Bash itself isn't a very big language, so I wouldn't call it "impossible to memorize".
<https://web.archive.org/web/20240810094701/https://meta.ath0...>
$ bash --version
GNU bash, version 5.2.32(1)-release (aarch64-apple-darwin23.4.0)
$ declare -A aaa; aaa[a]=a; aaa[b]=bb; for i in ${!aaa[@]}; do echo "$i --> ${aaa[$i]}"; done
b --> bb
a --> a
Seems to suggest it's indeed a hashmap in implementation, but I can't be bothered to look any closer.
IIRC, the latest bash addresses all of these, but that doesn't help too much if you are stuck with an older, stable OS, e.g., RHEL 7 or 8; even 9 likely has a few remaining.

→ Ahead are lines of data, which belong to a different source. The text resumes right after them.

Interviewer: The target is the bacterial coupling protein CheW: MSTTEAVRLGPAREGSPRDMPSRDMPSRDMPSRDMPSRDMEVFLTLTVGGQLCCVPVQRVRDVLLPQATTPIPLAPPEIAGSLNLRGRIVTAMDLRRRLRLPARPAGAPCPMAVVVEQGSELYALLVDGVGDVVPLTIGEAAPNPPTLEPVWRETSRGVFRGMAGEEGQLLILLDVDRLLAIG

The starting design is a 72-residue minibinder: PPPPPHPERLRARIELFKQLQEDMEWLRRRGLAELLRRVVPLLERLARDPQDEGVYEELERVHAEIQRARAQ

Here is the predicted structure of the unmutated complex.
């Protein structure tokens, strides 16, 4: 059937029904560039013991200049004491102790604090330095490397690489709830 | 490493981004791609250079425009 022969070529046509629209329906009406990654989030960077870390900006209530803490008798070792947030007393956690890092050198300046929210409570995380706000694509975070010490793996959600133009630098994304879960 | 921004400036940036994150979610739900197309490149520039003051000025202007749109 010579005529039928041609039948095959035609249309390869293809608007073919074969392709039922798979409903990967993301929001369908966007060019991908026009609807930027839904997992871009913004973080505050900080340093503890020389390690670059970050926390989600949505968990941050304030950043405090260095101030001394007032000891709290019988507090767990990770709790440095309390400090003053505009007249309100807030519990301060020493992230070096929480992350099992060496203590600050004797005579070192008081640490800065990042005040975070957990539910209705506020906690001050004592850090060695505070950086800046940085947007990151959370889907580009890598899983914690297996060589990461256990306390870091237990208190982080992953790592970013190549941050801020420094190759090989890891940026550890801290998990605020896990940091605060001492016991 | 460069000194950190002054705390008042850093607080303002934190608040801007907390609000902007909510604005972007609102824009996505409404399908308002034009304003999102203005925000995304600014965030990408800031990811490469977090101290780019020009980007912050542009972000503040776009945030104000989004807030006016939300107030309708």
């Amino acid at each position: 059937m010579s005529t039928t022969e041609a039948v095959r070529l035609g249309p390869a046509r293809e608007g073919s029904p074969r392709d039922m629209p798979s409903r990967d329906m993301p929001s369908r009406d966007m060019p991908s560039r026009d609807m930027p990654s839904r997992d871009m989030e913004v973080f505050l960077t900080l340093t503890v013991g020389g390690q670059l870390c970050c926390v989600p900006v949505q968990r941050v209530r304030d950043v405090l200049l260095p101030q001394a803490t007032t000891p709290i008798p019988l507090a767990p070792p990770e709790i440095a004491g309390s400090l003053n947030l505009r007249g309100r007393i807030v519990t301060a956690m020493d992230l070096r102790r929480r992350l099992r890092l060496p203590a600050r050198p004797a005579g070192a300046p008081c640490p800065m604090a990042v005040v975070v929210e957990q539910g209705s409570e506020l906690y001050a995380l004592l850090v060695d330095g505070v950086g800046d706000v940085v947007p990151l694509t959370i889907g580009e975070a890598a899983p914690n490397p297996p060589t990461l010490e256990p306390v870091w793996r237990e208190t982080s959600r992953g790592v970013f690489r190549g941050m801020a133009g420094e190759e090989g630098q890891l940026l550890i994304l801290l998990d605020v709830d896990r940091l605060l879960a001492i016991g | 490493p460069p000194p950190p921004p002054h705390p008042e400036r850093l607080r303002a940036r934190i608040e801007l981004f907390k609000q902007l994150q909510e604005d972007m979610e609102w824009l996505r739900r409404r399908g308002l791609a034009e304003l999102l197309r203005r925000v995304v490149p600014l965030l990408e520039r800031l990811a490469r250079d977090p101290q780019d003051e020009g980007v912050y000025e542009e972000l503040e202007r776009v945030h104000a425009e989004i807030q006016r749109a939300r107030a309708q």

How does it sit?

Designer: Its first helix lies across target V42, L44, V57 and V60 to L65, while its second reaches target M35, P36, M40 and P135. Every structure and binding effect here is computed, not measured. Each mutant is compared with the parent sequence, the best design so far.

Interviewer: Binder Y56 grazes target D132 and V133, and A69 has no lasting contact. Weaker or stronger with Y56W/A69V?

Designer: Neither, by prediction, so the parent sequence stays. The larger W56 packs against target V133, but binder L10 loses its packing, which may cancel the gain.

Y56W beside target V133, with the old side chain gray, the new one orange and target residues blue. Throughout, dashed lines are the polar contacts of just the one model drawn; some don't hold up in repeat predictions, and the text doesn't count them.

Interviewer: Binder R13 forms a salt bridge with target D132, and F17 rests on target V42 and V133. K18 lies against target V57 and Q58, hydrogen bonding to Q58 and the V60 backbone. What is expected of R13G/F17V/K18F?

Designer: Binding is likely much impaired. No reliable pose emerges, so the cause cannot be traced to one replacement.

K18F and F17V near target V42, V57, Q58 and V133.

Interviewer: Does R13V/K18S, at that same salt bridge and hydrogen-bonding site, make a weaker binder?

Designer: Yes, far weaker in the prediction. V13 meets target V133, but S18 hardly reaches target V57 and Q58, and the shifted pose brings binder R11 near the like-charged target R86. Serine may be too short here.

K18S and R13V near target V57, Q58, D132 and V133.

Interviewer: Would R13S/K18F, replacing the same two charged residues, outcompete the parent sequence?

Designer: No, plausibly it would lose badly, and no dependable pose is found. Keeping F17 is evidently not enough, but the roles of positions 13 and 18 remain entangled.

These leaks become an issue if you have a long running bash script with frequent adds and updates. The update leak can be mitigated somewhat by calling unset, e.g., unset a[b], before updating, but only partially (again, apologies, no notes, just the memory of the discovery and the need to drop bash).
I'd agree with the idea that bash wasn't the best choice for this purpose in the first place, but there was history and other technical debt involved.
- my site builder (for evalapply.org): inject metadata into page templates. e.g. https://github.com/adityaathalye/shite/blob/b4163b566f0708fd...
- oxo game (tic-tac-toe): reverse index lookup table for board positions: https://github.com/adityaathalye/oxo/blob/7681e75edaeec5aa1f...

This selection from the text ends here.